He kicked in the front door. It may ahve been my fault for I made him angry. before this he tore up lots of pictures and cds in my room so I was pissed. he dropped his car key and I locked him out and refuse to give them back for a minute I even lost it and called him names.

Now I had to get an order of protection on him like I have a stalker. Oh My God. he is my husband. He has been using me for all I am worth, he bought a car he couldn't afford to pay off nor keep gasoline in...and used me up for my entire check to put gas in...then he took my car which is very old and it is ruined sitting n the side of the road. that's a few of many reasons we argued and had a blowout this morning.

I don't know if I want advice or what or if I'm just venting. He has left me twice across the country then comes back and says he loves me.

I'm not a stupid girl and I'm not crazy, I think I just thought he would change. He has and not for the better, with the way he is acting and talking he may wind up homeless or in prison and it hurts me to think of so bad. I pray for a man who verbally tells me he wishes I would commit suicide (yeh) and also just told me he'd like to burn my whole house down.

We used to have something amazing but it's all but dried up and gone, and he continues to say i don't care or never did. he calls himself a peice of shit and a jerk and says everything is his fautl or goes into self righteous rages and sort of says I desrve to be punish. If you step on this mofo's toe he will black your eyes metaphorically speaking. He is hell bent on revenge or bringing me down and Ijust cannot take it anymore.

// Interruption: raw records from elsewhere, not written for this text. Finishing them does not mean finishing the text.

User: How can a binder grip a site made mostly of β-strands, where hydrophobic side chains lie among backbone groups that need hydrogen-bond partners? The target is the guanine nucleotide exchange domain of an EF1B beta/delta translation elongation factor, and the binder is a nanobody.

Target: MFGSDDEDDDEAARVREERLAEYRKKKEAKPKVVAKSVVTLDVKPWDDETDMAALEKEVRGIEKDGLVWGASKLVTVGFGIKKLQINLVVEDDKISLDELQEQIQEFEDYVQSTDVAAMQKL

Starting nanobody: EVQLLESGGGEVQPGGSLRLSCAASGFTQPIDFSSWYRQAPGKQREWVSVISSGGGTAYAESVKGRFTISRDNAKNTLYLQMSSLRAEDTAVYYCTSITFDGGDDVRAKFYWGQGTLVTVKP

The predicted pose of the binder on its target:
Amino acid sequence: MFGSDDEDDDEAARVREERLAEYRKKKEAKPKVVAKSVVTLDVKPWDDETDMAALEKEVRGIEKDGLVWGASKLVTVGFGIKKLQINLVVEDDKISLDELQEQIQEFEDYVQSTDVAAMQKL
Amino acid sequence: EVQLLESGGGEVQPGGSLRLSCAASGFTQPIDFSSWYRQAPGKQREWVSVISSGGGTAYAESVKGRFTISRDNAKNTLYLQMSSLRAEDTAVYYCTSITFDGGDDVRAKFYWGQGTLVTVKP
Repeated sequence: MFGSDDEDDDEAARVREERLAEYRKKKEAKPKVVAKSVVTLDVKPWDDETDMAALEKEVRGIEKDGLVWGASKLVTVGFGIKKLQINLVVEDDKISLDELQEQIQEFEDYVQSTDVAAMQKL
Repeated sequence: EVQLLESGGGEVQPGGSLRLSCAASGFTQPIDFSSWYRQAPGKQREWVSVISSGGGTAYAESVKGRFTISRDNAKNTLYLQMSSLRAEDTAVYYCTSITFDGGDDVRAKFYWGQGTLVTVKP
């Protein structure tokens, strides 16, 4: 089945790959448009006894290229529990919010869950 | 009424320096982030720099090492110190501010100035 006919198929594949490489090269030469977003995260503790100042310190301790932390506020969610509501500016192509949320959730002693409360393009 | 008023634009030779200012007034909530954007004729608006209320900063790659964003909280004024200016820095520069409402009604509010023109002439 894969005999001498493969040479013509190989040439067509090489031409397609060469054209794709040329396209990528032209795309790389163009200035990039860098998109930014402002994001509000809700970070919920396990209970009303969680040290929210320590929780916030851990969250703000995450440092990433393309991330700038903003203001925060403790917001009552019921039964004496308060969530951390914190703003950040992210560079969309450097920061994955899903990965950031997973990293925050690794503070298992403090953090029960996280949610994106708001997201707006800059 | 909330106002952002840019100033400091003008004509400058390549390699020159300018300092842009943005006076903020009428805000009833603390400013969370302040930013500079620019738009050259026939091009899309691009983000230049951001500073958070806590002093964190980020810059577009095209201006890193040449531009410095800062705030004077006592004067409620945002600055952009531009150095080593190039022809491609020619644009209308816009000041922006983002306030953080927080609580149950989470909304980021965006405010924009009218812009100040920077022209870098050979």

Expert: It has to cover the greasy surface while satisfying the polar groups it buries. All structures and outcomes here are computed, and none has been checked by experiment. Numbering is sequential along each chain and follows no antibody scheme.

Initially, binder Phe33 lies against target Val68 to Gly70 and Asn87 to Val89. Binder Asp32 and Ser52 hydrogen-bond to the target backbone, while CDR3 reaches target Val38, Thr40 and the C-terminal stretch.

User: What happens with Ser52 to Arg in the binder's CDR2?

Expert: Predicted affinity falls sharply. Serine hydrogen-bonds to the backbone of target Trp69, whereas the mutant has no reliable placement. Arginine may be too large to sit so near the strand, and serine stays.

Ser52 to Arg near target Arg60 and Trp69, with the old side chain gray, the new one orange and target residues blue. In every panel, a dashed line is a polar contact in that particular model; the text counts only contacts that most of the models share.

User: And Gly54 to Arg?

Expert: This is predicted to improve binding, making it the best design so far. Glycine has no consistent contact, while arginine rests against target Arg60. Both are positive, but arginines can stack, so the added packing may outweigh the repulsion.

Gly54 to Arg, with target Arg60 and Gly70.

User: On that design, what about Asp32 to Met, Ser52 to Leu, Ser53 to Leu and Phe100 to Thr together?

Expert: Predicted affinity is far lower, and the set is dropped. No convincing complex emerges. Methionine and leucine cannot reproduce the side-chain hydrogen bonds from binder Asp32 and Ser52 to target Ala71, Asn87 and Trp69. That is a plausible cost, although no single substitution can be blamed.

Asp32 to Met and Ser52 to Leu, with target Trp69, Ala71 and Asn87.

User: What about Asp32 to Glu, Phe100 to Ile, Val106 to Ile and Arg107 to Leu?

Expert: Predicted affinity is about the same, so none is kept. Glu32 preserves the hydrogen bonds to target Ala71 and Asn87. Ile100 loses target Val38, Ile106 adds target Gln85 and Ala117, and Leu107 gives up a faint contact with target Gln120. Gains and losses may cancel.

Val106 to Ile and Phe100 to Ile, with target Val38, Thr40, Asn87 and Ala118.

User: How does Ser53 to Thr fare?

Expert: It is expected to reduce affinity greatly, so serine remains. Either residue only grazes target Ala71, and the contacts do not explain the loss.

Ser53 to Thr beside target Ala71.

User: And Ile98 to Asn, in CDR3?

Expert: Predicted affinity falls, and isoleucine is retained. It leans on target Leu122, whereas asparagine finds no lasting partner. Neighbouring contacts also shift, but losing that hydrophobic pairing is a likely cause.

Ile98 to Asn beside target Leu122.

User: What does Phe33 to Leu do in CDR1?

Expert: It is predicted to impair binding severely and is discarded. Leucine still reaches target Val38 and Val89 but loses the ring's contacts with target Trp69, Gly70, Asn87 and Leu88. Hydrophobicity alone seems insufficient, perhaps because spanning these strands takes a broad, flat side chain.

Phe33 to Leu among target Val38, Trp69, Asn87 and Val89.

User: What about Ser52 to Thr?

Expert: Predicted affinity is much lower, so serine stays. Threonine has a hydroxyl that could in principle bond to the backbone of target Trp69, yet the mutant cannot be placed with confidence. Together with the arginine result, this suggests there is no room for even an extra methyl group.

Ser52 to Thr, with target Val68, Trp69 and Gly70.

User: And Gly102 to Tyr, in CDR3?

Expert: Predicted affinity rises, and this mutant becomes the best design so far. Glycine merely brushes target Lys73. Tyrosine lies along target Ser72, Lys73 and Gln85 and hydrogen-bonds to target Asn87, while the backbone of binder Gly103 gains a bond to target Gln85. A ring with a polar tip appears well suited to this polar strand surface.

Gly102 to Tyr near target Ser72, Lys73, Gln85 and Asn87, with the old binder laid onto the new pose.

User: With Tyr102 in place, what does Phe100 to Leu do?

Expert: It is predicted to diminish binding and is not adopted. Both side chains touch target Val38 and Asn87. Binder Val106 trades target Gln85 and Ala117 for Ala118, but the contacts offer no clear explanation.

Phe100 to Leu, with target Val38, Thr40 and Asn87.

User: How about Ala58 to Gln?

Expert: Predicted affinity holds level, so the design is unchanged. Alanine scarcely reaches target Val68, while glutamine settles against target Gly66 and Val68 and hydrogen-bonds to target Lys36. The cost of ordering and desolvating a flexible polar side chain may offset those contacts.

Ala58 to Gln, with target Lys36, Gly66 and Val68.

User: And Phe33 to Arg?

I have begin to lose a lot of my attraction to him and oh my gods that HELPS. he sensed something was off in my libido, he often in arguments accuse me of wanting a man more like my father...or even a man who remind me less of my father.

Ah, all fruedian cliches aside, I think I lost my mojo because I felt like I was dealing with a son. Ah, it's like...

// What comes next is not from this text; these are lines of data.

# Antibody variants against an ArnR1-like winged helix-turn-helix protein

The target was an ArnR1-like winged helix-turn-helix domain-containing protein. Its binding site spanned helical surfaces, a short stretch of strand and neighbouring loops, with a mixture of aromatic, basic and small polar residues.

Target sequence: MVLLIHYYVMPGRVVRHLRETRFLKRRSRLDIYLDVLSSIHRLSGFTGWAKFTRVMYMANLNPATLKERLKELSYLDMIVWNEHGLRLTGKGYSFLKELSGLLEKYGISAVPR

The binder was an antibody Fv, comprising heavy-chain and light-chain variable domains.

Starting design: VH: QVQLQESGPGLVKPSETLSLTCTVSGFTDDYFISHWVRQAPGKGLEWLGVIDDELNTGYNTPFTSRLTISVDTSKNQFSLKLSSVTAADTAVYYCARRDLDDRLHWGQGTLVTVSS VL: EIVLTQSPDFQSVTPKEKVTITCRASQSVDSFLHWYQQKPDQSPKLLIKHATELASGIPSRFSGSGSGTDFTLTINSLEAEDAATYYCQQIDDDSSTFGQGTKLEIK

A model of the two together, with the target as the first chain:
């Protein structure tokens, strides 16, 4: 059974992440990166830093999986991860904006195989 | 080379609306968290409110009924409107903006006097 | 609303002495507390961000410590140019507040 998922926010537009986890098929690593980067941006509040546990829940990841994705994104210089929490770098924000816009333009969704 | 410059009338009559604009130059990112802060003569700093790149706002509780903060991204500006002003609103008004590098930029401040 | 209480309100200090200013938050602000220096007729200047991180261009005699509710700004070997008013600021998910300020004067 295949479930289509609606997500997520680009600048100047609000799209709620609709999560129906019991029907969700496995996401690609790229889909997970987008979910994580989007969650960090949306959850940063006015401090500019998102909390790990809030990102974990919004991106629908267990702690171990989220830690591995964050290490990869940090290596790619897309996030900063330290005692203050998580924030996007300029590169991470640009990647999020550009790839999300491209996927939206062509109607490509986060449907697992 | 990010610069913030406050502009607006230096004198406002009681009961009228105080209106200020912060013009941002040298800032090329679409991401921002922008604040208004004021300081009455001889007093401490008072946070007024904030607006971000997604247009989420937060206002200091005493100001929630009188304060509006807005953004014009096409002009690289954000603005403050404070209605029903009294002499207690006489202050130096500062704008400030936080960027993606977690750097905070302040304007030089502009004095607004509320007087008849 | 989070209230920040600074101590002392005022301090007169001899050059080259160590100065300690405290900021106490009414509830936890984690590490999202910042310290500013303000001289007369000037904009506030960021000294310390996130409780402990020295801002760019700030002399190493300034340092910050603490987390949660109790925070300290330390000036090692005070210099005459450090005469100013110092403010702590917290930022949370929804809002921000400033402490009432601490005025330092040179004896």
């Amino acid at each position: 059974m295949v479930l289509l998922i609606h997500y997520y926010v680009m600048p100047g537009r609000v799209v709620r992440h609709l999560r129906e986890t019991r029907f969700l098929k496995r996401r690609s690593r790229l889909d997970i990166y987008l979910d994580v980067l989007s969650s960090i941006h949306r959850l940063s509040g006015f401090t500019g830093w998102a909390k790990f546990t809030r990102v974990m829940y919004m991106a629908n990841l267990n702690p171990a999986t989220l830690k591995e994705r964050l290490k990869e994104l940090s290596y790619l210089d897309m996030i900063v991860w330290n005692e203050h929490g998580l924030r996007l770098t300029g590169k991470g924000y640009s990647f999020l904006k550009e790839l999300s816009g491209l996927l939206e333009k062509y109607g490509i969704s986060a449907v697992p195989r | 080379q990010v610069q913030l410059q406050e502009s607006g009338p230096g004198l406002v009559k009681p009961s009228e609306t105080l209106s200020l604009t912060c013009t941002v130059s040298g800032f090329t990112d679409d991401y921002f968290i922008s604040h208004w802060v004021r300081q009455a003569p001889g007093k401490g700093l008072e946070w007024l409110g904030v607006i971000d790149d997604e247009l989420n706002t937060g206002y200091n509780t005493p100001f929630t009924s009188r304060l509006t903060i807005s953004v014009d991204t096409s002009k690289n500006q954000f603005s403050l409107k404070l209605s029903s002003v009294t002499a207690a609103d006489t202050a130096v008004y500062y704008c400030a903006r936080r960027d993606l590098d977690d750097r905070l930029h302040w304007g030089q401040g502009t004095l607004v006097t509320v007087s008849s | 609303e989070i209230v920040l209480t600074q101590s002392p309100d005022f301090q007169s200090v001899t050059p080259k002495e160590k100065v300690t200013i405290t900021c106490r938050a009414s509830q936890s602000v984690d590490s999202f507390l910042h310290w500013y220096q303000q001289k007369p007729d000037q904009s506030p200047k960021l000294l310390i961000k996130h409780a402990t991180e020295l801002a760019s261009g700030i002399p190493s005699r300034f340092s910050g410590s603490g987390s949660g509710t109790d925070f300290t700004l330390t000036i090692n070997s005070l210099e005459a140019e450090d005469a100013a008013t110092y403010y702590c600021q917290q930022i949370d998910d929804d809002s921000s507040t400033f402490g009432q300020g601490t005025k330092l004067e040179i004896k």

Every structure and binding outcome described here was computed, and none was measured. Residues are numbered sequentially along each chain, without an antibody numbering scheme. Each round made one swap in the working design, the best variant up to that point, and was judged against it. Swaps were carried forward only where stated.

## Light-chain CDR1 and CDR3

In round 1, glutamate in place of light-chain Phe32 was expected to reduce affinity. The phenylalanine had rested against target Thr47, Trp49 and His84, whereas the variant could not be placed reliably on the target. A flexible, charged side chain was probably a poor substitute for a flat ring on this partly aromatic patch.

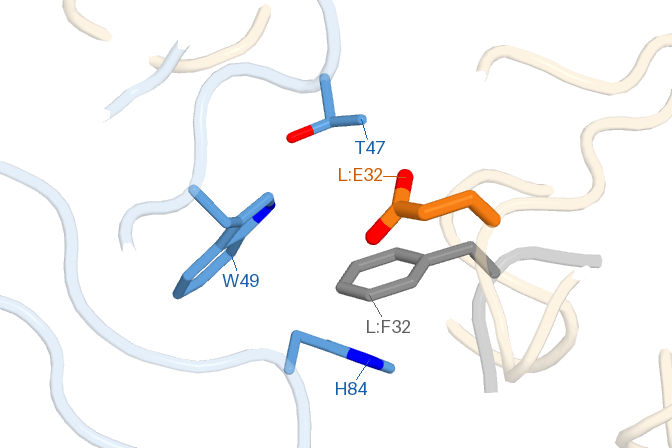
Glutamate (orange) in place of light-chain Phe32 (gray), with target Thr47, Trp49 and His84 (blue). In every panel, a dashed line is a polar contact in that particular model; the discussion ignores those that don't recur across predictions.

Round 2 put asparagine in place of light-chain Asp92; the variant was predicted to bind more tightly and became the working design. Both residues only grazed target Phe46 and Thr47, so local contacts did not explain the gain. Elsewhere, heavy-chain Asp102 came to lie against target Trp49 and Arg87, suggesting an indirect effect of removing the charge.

I'm 29 and am f***ing my own 30 yro son...gross. I'm not sure his ego could take the idea as he is and was my best love making ever but it's very true.

He has put me through hell and back. I was no saint and was horrid to him too. i bail him out of all these situations then I verbally (s word) on him because I bitterly resent paying for all his mistakes when I am on a soial security check and he has an allright job and gets paid EVERY week.

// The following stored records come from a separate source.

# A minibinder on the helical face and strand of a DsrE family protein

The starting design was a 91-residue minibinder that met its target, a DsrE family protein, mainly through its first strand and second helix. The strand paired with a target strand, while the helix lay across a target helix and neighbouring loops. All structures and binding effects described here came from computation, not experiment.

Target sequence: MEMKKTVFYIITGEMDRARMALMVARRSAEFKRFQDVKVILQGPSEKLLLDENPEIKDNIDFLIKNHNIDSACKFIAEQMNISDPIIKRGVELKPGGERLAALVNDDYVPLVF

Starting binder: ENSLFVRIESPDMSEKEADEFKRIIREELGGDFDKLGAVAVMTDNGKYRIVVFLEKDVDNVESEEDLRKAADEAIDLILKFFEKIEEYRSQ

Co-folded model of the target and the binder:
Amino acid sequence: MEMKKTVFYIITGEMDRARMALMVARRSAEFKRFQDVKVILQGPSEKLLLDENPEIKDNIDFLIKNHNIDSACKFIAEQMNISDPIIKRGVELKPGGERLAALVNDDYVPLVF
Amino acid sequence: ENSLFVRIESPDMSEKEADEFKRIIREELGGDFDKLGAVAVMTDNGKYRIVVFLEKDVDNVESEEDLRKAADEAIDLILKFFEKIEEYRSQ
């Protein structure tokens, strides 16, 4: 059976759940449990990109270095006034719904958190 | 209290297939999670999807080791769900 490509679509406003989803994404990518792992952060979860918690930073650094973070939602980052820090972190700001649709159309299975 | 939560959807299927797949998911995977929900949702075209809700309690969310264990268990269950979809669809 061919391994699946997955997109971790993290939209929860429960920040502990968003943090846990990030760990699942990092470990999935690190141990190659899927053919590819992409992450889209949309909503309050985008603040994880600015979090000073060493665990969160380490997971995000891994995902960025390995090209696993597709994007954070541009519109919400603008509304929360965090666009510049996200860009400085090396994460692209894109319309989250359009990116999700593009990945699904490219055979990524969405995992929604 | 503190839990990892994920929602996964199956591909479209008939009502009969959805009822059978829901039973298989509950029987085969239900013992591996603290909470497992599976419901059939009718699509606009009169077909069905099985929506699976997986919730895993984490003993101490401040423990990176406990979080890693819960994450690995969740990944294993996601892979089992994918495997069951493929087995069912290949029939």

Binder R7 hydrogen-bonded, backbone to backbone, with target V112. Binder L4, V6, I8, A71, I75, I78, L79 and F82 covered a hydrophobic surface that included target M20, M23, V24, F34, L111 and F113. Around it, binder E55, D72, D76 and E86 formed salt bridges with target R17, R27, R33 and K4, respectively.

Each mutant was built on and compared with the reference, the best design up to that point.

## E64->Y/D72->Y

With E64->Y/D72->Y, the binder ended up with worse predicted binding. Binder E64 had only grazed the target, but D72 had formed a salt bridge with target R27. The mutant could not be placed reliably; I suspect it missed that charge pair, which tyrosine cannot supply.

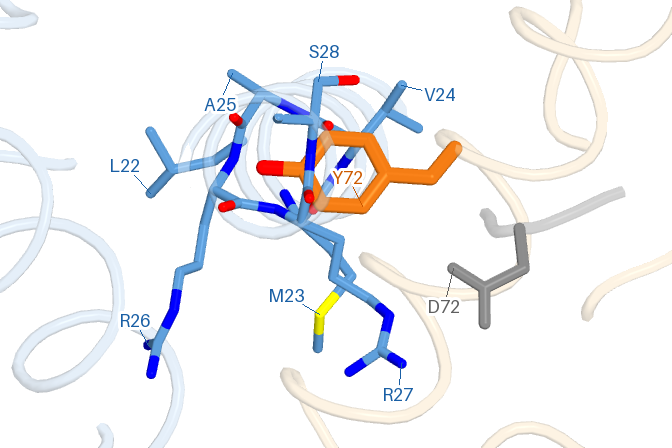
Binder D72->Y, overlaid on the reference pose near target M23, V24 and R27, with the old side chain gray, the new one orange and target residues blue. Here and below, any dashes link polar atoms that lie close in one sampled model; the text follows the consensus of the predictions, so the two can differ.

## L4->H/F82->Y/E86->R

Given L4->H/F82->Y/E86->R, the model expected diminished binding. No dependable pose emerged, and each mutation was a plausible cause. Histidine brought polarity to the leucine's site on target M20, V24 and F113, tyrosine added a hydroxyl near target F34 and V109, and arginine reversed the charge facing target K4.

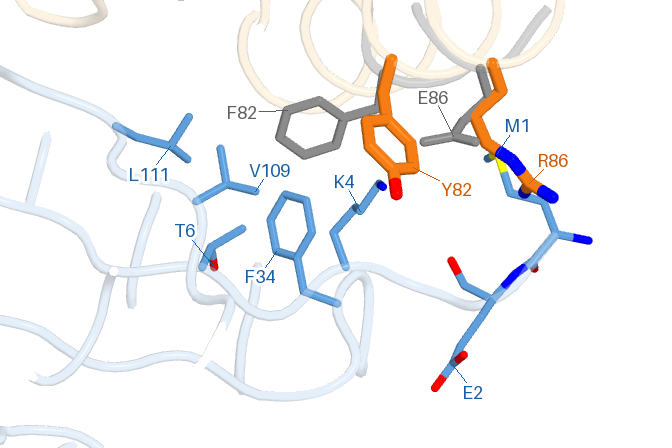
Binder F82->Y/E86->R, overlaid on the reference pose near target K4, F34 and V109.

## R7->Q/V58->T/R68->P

he continues to call me and I must take his calls, for if I do not he will call the HOUSE phone and threaten/aggravate my family here and no one else desrve this, it's between me and the husband. When I tell him that I'd never call up his mom or who ever to disrespect you know what he says he don't like my family especially my father so he doesn't give a f*** if it makes sense.

He took depression meds when his MOM asked him to. he wasn't always like this, and I struggle with feeling that by me being a jerk and having a cruel mouth I may have turned him into this somehow.

I have to divorce and I am afraid of men. i am afraid of sex. I don't ever want another, i just...can't somehow, and all the man ever does is accuse me of cheating if...for any damned reason. Jeez.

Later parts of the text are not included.